Jack has leaned back against his door and is staring at me with something like wonder. “You’re your father’s son, you know that?”

 

“I hope so.” I close my eyes for a second, blotting out my anxiety over my father and letting that long-ago pilgrimage fill my head. “They still lived in the same apartment complex, Napoleon Square. When he was murdered, Dominic Avila had been working hard to earn the money to move his family out of there and over to Northside, where some Hispanics were making inroads into safer neighborhoods. But after Dom was killed, Rosabel never saved the money to get out. Napoleon Square had been built as a seventies swingers’ haven. Thirteen swimming pools, a disco. Now it was wall-to-wall immigrants with shops on the lower floors, and paleteros everywhere—Salvadoran ice cream vendors on bicycles.”

 

“How did the mother react when she saw you?”

 

“Rosa broke down the second she opened the door. Praying and crying all at once. Then she warned me not to show any reaction, and led me back to Maribel’s room. The girl was in rough shape, but she was still strikingly pretty, which was probably what had drawn Conley to her. She’d gotten some kind of associate degree in accounting, then gone to work at the trucking company. She was trying to fulfill her father’s dream of getting her mother out of Gulfton and into a real house somewhere. She tried to put up a good front for me, but I saw through it. Rape is a weird crime, Jack.

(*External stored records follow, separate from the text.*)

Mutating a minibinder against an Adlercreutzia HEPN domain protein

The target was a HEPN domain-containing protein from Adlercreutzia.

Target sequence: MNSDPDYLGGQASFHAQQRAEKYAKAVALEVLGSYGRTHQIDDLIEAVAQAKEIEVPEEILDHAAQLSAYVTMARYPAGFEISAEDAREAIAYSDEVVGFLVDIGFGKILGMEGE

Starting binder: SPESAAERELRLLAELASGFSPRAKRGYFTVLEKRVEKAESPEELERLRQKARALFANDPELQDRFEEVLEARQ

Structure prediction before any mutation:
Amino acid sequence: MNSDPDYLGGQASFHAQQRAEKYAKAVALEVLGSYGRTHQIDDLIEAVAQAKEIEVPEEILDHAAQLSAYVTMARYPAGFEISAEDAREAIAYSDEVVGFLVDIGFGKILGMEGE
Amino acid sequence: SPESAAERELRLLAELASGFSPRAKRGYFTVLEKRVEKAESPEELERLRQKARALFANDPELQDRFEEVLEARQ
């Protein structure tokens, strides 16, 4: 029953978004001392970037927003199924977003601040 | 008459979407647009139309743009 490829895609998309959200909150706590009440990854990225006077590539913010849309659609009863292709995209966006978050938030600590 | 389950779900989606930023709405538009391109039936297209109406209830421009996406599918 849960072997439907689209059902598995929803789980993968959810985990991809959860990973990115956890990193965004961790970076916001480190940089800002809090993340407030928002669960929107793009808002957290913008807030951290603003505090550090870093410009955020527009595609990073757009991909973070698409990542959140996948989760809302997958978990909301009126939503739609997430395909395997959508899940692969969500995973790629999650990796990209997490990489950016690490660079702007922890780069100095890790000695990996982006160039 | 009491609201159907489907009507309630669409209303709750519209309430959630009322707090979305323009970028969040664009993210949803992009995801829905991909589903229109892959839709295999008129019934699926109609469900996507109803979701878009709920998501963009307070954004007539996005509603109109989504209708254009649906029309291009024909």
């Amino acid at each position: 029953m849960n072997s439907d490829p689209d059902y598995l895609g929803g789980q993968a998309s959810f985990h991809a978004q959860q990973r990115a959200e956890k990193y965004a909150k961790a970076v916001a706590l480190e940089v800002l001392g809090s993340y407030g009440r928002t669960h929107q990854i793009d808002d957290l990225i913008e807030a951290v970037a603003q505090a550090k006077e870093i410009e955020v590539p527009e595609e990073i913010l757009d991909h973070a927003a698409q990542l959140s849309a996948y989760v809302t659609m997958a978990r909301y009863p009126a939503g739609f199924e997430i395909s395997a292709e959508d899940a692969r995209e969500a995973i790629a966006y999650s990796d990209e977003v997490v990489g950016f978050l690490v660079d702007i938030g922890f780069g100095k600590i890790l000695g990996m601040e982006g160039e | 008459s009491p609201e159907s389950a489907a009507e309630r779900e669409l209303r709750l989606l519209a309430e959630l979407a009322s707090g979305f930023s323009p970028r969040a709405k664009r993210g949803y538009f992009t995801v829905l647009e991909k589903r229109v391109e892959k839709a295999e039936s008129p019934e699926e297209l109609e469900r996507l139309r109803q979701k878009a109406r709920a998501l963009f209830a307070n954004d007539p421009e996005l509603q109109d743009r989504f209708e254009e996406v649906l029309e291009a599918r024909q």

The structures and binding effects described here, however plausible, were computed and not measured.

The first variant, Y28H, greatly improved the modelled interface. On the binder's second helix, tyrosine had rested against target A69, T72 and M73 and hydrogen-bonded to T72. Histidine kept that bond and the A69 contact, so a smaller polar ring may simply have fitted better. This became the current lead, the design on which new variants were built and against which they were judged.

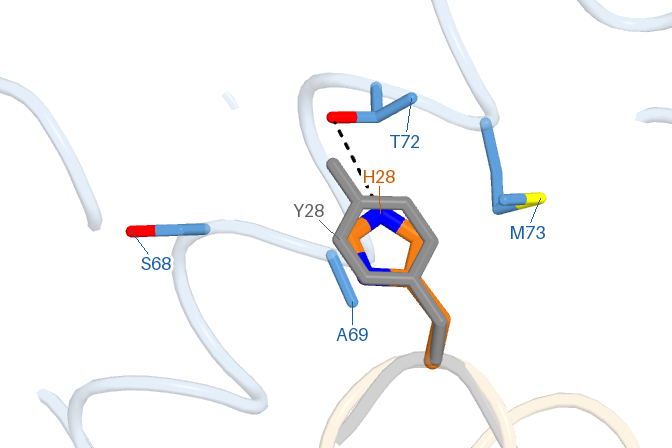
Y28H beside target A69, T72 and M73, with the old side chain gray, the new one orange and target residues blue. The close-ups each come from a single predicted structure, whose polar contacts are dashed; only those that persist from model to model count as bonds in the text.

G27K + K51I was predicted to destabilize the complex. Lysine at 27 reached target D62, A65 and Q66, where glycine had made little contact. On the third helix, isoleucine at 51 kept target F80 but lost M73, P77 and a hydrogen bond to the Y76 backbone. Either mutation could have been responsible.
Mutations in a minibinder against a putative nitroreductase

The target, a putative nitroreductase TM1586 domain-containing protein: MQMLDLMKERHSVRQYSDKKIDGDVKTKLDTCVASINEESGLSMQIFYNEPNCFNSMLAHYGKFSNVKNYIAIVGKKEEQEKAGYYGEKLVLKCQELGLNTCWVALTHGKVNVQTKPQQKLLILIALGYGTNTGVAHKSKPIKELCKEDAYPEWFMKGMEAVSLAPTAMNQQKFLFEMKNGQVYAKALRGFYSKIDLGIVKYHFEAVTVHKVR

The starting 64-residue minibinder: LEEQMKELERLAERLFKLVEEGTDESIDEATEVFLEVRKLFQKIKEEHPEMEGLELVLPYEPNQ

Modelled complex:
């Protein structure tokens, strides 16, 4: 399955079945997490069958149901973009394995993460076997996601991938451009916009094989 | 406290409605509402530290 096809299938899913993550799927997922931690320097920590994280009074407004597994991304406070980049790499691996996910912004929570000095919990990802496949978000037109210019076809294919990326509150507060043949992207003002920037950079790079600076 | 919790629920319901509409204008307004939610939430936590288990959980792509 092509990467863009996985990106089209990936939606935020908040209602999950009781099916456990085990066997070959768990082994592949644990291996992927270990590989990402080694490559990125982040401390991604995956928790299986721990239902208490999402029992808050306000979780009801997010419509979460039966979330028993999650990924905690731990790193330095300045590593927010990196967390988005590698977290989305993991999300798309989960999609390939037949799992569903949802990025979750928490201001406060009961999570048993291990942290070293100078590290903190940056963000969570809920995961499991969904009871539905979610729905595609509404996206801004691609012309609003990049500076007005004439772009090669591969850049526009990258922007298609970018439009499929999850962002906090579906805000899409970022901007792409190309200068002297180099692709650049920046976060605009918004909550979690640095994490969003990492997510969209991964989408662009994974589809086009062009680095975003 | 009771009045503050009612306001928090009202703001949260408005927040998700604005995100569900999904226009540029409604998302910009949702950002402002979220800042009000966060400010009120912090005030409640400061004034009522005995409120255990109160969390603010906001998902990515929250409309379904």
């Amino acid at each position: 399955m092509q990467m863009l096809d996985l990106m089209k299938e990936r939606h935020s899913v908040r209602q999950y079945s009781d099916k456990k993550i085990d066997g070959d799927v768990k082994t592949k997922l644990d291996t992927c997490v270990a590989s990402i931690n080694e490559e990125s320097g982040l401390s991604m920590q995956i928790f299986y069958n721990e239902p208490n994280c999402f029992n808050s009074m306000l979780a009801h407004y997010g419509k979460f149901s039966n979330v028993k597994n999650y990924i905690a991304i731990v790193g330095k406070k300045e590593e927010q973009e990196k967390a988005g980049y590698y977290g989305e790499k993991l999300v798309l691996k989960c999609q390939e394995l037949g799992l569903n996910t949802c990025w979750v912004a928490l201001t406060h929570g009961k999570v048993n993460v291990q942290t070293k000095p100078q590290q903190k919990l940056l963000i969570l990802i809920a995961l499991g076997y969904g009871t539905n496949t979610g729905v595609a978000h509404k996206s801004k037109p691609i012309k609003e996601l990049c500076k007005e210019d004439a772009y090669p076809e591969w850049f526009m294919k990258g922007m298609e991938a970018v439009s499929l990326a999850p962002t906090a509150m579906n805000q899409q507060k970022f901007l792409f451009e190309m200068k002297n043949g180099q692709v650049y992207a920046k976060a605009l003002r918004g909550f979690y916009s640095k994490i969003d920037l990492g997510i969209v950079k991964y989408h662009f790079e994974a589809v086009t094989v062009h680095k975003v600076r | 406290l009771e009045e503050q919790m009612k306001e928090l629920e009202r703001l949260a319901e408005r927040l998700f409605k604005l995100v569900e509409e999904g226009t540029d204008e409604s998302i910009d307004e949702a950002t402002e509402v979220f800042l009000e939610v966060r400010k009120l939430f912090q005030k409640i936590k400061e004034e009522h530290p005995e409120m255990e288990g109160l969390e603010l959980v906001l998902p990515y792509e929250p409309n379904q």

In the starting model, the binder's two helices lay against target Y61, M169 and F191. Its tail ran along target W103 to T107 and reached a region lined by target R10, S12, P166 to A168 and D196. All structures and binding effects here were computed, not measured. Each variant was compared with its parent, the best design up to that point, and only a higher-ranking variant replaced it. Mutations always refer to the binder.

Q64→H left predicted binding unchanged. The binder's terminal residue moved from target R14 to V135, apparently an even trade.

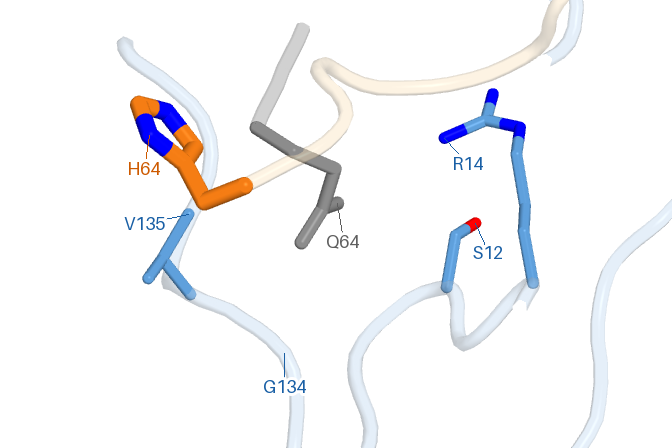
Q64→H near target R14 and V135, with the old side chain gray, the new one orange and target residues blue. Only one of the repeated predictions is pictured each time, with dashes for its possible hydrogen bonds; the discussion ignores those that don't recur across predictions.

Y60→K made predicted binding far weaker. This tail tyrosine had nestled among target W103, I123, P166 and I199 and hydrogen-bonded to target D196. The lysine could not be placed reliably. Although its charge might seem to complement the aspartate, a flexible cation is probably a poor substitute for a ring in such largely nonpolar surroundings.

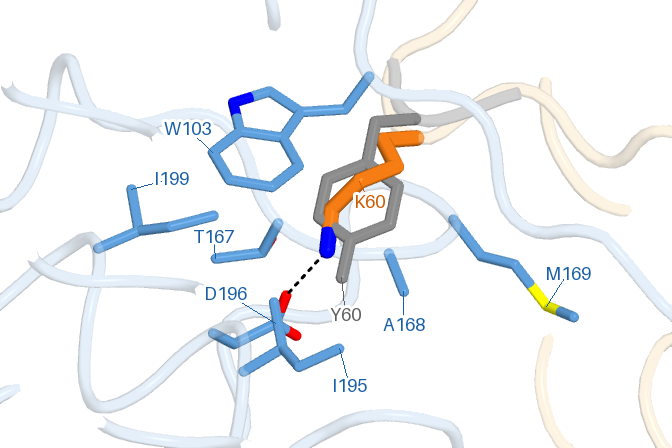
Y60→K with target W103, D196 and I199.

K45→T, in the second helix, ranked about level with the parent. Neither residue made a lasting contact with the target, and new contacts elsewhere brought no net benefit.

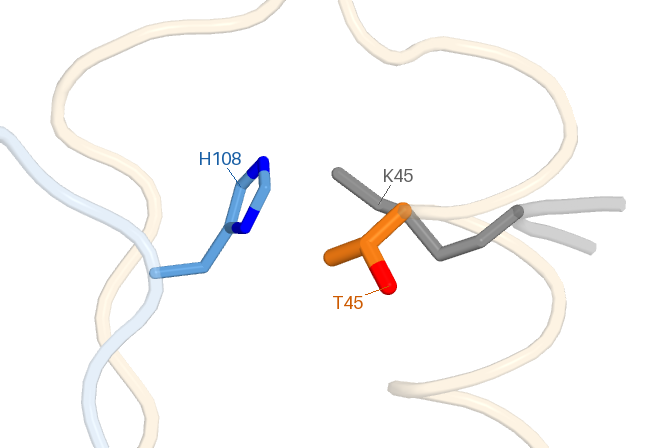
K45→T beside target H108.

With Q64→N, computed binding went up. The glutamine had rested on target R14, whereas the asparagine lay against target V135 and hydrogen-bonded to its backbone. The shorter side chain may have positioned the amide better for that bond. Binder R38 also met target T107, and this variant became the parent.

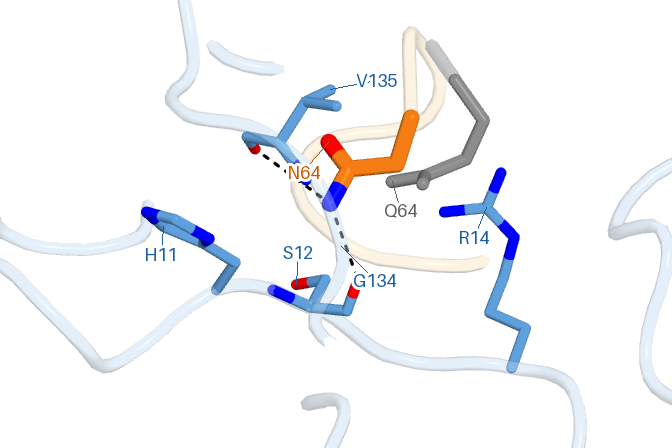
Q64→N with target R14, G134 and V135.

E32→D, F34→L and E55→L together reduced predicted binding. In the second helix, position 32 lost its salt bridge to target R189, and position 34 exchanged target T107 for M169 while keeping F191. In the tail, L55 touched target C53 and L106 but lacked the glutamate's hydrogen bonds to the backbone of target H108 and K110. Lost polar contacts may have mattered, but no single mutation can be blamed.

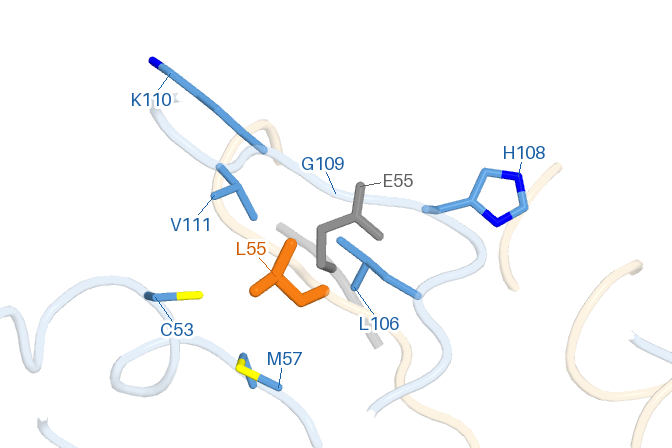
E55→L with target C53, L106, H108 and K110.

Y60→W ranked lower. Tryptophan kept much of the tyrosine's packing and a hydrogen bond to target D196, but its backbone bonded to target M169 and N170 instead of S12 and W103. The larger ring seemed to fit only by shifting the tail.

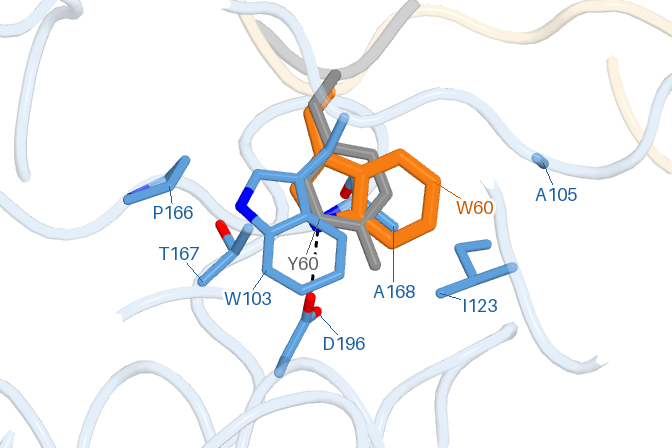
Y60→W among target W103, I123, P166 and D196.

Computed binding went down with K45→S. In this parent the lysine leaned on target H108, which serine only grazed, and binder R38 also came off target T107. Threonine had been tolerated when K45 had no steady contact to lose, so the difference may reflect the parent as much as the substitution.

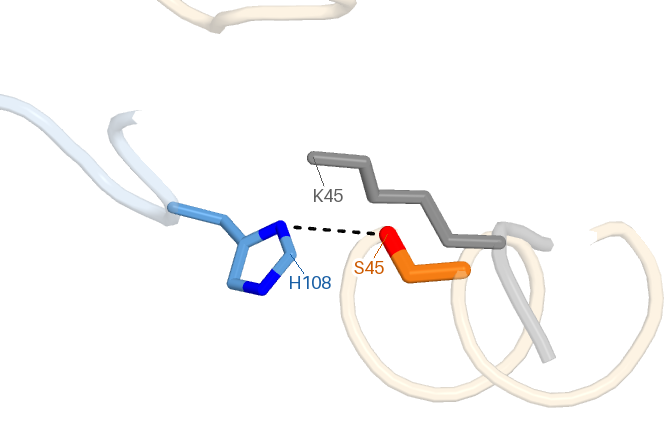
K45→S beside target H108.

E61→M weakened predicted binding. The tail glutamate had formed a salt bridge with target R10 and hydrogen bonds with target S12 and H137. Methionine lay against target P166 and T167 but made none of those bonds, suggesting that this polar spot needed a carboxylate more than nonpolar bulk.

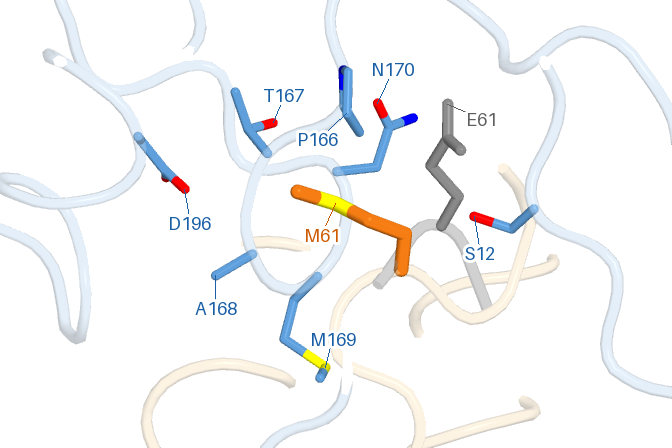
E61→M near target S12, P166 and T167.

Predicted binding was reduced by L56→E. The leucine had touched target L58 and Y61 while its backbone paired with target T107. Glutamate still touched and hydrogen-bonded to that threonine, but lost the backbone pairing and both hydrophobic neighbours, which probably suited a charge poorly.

People handle it different ways, but it always scars you for life. I figured that photo would be scaring her, the idea that it would turn up on walls all over town, but she wasn’t even thinking about that. Vargas had got it wrong about the internal damage. There was apparently some question about whether Maribel would be able to have kids. That was all the poor girl was thinking about by then. Old school, you know? What good man would want her if she couldn’t have kids?”

 

“And the other siblings?”

 

“Two older girls. Both had moved away, one to L.A., the other to Miami. The eldest was doing okay, the middle child had drug problems. Maribel had been given her notice at the trucking company by this time, of course. She and Rosa were already eating through her savings.”

 

“Did she tell you her story?”

 

I nod once. “Every word was gospel. It was another version of the horror I’d heard far too many times during my years at the office. I’d listened to a lot of victims and witnesses in my time, and heard all kinds of lies. Exaggeration, shock-induced memory distortion, outright deception. But Maribel’s story was straight from the abyss. Soul-withering truth. She never varied in one detail. That Conley bastard had been furious that a Latina girl had rejected him, and he went back to hurt her. If I’d been the prosecutor, I’d have taken it to court and put her on the stand.”